I've been toying around with stuff I probably shouldn't be.

I've been sketching a graph of y=x^n where n is a rational number (as opposed to an integer).

Of course, when I get into the fractional exponents, the negative portion of the curve ends up being imaginary (eg. x=-2,n=2.5 then y = squareroot(-32) or about 5.6i ).

Before I actually attempt to sketch this on paper, has it been done already?


It'll be a 3D graph where the z-axis is the imaginary axis. The positive x side will look normal, the negative side will flip between positive y and negative y (also normal), but it will pass through the imaginary space with each flip.

 

[Office_Shredder]

I'm not sure what you mean by flip between positive y and negative y, but in terms of graphing the imaginary component of the output, it sounds like a pretty good idea. Go for it.

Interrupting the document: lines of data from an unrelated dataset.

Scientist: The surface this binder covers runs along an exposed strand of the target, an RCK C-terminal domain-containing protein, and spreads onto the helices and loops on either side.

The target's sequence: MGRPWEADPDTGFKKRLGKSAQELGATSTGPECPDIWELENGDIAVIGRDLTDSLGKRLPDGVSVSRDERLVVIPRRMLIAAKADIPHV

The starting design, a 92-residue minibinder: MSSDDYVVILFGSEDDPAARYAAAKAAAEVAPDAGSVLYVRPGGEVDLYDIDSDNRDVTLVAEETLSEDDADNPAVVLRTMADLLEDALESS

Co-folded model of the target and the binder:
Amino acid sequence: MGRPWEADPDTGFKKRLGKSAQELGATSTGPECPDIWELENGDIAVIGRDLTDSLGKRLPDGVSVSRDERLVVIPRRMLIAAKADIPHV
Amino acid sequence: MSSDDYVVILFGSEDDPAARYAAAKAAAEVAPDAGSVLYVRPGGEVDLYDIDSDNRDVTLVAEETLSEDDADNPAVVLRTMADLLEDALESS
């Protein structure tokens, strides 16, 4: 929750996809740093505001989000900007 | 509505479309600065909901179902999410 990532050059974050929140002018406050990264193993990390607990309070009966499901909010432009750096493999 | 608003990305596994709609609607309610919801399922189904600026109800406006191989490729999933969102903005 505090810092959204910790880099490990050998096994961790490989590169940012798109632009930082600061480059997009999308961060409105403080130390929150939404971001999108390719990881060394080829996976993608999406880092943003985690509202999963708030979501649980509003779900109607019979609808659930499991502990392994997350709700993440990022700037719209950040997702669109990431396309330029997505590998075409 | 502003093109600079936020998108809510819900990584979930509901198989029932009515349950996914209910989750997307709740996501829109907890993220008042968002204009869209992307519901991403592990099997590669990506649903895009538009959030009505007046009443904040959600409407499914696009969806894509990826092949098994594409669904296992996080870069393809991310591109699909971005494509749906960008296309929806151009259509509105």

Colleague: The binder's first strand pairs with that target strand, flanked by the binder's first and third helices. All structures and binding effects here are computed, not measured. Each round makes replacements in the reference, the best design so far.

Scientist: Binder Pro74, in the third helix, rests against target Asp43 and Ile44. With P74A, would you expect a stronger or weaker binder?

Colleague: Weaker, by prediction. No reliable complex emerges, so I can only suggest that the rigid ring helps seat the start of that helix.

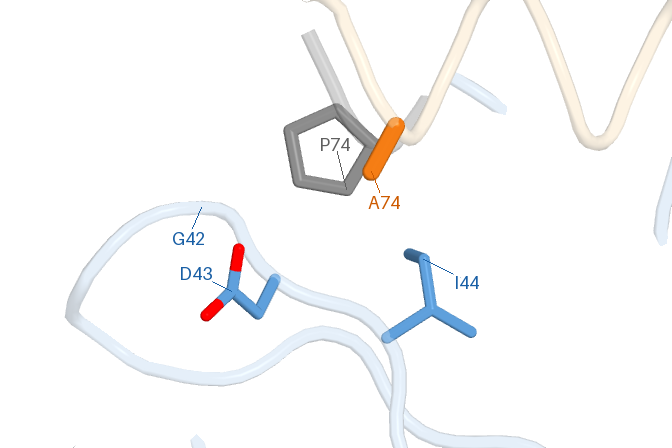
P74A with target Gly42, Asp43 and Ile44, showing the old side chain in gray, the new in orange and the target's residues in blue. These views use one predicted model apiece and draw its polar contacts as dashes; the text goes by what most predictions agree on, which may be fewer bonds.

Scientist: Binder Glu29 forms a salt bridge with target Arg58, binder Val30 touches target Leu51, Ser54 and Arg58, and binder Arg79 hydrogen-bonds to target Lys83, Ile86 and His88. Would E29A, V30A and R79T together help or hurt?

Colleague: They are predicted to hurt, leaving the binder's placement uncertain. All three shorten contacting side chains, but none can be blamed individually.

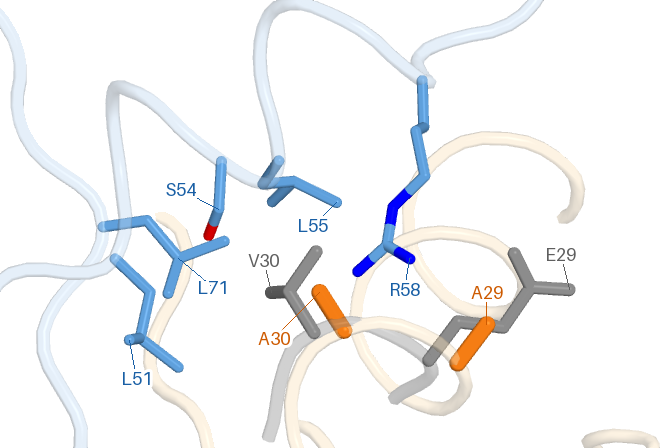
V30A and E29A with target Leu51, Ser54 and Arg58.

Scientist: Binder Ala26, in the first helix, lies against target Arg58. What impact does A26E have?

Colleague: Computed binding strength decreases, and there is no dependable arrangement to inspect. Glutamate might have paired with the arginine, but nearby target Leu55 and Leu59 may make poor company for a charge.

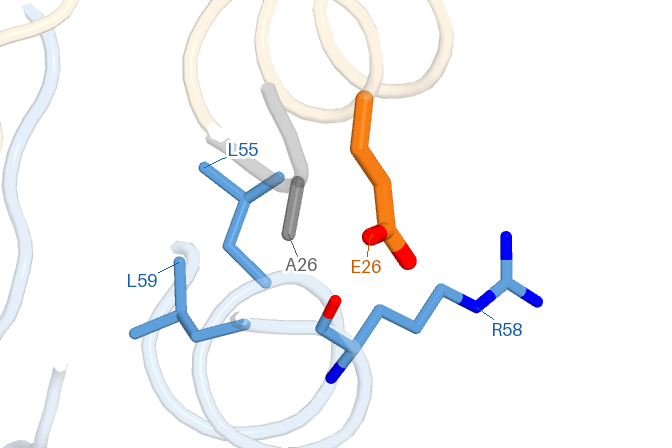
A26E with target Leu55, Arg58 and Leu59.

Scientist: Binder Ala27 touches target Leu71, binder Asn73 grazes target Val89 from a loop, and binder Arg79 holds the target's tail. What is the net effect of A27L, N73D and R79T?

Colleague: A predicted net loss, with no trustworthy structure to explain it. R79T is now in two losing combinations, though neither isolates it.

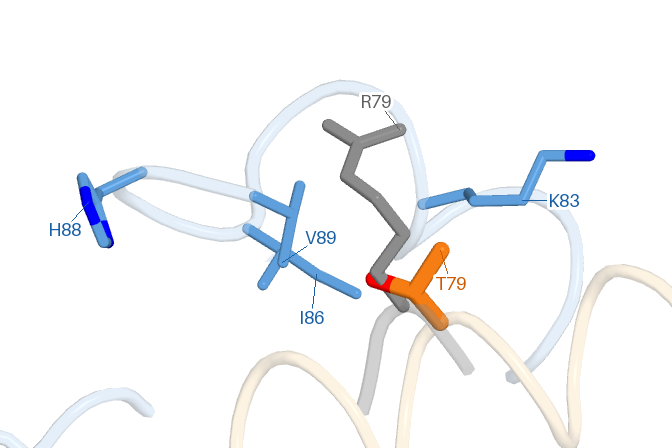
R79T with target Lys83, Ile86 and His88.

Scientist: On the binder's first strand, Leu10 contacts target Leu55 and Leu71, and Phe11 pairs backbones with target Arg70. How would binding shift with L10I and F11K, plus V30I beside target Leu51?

You're going to run into some issues of uniqueness. When you graph [tex]\sqrt{x}[/tex] we know to take the positive values because that's what we do. When you take [tex]\sqrt{-1}[/tex] what is the positive value? It's kind of "obvious" in this case that it's i, not -i. But what about when you're graphing [tex](-1)^{\frac{1}{8}}[/tex]? You have

0.923879533 + 0.382683432i
0.382683432 + 0.923879533i

(and some other numbers) raised to the eight power give -1. Which one do you take?

 

[DaveC426913]

I'm not sure what you mean by flip between positive y and negative y

When graphing it looking at only the integer n's, x^2 has its -ive component in positive y. x^3 has its -ive component in negative y. So somehere in there it flips. Having not seen the graph using fractional exponents, I don't really know what form the flip takes (except that it's smooth and imaginary).